*** DATA LISTING ***
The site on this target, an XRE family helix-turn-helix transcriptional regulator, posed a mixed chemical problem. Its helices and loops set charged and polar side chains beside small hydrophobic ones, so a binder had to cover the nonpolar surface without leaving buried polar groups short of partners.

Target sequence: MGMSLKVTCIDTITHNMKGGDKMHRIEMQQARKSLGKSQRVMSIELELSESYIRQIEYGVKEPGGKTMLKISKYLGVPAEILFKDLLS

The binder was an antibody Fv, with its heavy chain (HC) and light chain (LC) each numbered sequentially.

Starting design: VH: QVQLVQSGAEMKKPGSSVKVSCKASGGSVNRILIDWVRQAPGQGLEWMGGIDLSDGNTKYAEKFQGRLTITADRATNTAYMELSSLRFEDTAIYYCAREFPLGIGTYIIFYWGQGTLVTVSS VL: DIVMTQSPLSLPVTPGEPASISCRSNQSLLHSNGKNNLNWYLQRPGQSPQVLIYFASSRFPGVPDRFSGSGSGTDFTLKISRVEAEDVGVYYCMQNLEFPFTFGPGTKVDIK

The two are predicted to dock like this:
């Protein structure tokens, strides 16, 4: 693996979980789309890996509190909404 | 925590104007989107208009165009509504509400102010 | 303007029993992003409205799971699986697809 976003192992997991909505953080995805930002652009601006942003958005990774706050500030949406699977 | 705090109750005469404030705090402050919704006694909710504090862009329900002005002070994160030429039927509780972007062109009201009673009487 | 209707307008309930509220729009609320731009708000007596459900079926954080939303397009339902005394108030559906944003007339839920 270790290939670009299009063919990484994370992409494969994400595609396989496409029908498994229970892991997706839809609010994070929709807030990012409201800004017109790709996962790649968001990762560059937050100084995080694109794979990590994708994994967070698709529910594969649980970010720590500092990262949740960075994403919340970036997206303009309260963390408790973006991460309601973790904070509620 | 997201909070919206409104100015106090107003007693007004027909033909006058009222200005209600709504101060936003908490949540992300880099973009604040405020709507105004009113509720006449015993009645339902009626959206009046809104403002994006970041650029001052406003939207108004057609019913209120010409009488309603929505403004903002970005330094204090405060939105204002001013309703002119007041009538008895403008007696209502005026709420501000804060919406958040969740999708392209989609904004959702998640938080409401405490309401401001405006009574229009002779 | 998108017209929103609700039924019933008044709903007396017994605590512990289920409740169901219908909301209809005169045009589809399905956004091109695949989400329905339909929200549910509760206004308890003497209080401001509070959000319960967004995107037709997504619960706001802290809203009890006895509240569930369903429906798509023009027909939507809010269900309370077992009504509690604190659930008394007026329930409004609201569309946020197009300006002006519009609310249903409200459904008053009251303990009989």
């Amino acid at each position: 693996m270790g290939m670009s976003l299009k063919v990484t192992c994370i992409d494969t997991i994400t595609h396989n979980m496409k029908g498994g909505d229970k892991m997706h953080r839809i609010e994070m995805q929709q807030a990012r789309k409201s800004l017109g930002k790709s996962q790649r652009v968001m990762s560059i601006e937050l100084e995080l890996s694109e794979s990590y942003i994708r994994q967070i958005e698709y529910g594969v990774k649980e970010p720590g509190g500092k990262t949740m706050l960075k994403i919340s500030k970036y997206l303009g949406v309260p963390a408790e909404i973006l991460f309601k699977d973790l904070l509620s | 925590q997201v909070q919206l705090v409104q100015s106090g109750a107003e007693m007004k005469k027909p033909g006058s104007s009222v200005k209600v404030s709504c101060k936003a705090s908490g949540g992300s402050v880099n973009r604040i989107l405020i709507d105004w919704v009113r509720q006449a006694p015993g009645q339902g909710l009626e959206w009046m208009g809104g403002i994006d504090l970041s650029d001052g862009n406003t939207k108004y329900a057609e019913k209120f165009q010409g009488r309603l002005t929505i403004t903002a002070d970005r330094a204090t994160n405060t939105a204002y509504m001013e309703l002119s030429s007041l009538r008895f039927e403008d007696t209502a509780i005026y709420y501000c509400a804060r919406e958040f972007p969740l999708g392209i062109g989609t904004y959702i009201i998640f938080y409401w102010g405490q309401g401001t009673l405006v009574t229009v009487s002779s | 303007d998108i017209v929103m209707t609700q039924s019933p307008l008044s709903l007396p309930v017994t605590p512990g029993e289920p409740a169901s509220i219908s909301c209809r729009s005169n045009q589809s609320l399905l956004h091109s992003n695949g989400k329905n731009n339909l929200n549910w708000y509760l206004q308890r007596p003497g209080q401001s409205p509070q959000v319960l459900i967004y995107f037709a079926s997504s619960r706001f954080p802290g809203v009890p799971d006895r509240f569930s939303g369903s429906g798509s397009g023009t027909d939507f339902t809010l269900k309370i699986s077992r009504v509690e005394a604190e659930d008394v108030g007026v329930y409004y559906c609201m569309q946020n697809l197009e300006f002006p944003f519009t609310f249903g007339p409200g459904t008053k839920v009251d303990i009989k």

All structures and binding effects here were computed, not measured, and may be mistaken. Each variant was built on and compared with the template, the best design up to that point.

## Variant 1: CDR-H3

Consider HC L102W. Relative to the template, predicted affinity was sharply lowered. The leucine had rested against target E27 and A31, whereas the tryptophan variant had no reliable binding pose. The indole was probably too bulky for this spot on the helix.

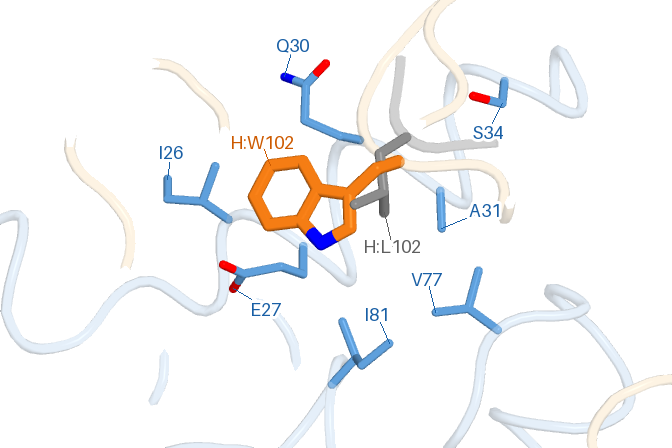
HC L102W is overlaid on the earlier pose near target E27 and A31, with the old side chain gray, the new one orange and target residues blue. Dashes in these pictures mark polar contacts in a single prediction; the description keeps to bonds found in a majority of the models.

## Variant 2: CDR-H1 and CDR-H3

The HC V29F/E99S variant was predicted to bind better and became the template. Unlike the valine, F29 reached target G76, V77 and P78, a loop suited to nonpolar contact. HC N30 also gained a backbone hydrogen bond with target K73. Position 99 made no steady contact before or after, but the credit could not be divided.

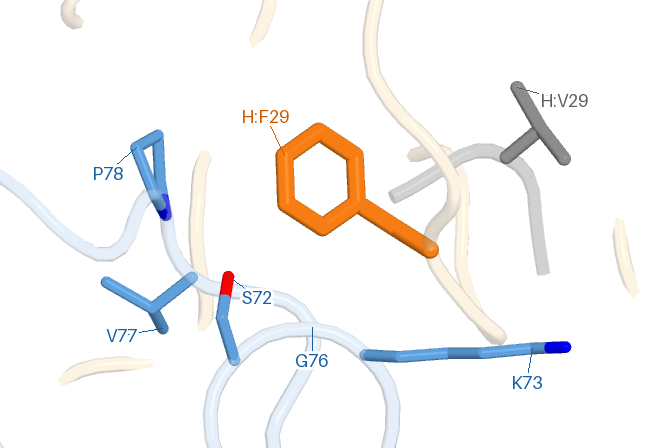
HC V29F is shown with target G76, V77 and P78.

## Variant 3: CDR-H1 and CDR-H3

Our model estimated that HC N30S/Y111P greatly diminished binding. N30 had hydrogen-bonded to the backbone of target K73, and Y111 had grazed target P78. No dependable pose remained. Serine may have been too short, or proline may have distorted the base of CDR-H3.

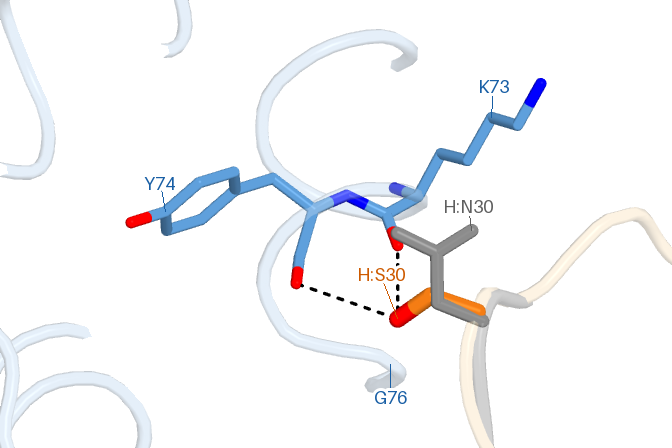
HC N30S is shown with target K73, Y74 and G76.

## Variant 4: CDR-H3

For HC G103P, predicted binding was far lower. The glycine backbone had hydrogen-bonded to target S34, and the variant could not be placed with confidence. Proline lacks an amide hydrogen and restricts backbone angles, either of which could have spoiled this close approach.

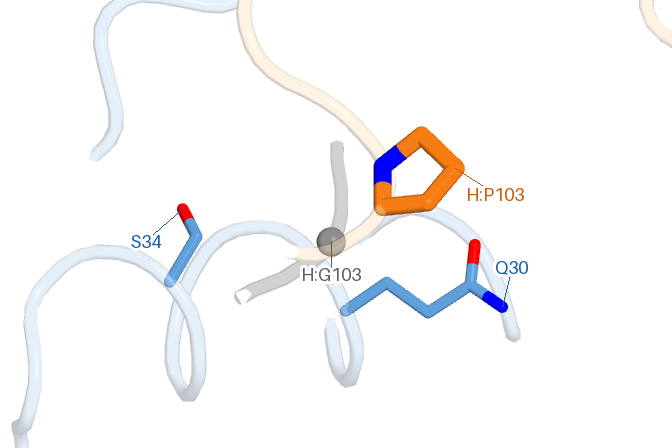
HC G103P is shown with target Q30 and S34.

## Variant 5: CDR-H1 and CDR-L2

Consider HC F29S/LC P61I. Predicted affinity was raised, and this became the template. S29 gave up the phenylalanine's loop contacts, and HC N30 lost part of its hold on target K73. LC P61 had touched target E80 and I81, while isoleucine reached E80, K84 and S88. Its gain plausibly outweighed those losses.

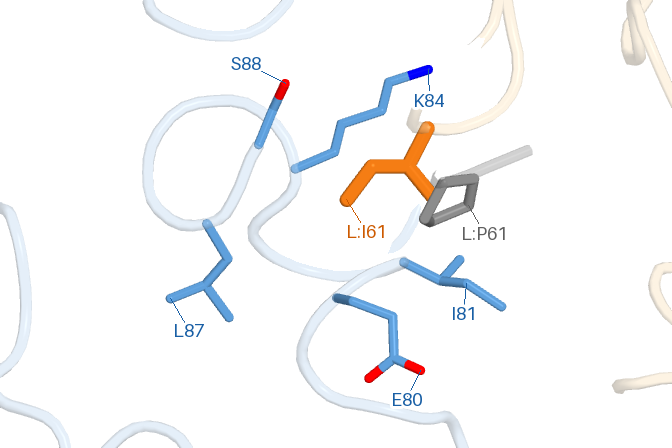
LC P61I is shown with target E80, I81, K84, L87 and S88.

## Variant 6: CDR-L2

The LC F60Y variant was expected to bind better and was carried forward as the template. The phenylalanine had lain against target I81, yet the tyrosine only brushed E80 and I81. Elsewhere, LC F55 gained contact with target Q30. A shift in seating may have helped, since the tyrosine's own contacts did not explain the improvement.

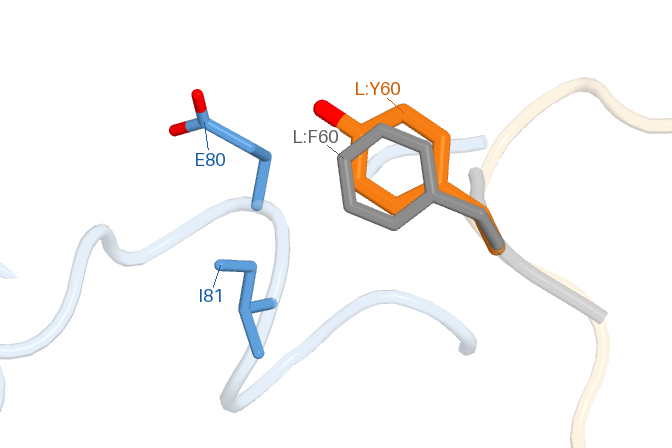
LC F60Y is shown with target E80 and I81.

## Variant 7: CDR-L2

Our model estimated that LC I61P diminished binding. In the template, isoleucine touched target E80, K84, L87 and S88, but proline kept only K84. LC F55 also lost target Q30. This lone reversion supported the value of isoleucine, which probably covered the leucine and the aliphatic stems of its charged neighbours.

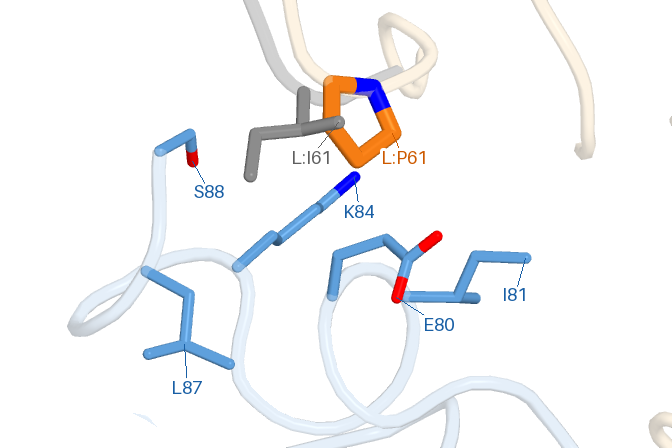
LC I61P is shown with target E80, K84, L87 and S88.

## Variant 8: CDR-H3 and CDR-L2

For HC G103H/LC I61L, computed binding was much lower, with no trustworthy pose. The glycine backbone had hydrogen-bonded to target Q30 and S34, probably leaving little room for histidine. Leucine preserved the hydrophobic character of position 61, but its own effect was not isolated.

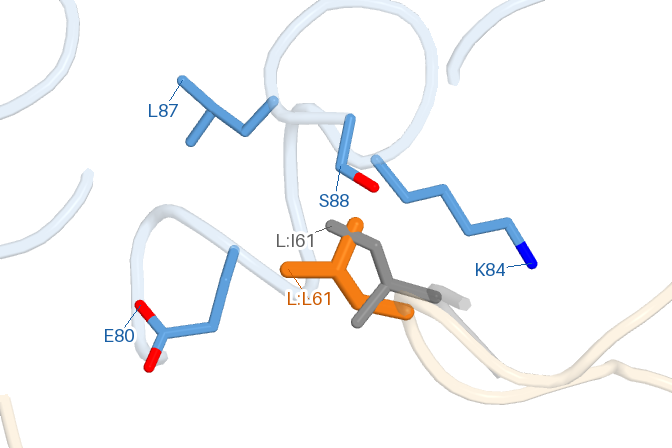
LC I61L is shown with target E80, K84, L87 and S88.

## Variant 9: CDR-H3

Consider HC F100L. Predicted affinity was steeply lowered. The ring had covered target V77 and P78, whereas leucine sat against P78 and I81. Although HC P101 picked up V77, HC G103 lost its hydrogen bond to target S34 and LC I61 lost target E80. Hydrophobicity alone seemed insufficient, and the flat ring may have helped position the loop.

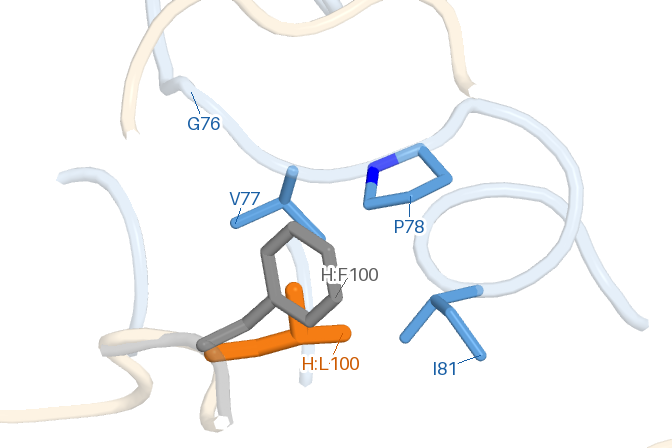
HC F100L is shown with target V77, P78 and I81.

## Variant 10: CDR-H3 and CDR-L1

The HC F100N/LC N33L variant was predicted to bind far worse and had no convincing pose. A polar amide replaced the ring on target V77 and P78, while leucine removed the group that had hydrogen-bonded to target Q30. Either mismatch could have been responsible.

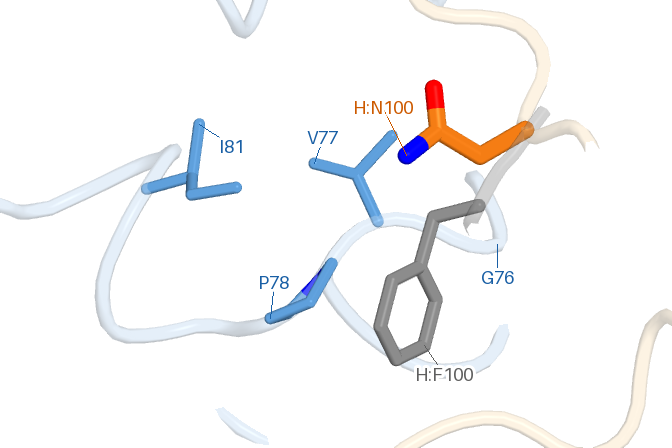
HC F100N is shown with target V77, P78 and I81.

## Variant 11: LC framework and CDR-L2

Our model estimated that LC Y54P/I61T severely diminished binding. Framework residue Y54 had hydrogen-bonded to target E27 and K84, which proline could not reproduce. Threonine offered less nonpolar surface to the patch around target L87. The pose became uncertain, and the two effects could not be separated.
***
TASK BRIEF
Reproduce exactly the first line of the listing and every line after it, through the one containing "The two are". Nothing else belongs in the output.

FINISHED EXERCISE
The site on this target, an XRE family helix-turn-helix transcriptional regulator, posed a mixed chemical problem. Its helices and loops set charged and polar side chains beside small hydrophobic ones, so a binder had to cover the nonpolar surface without leaving buried polar groups short of partners.

Target sequence: MGMSLKVTCIDTITHNMKGGDKMHRIEMQQARKSLGKSQRVMSIELELSESYIRQIEYGVKEPGGKTMLKISKYLGVPAEILFKDLLS

The binder was an antibody Fv, with its heavy chain (HC) and light chain (LC) each numbered sequentially.

Starting design: VH: QVQLVQSGAEMKKPGSSVKVSCKASGGSVNRILIDWVRQAPGQGLEWMGGIDLSDGNTKYAEKFQGRLTITADRATNTAYMELSSLRFEDTAIYYCAREFPLGIGTYIIFYWGQGTLVTVSS VL: DIVMTQSPLSLPVTPGEPASISCRSNQSLLHSNGKNNLNWYLQRPGQSPQVLIYFASSRFPGVPDRFSGSGSGTDFTLKISRVEAEDVGVYYCMQNLEFPFTFGPGTKVDIK

The two are predicted to dock like this:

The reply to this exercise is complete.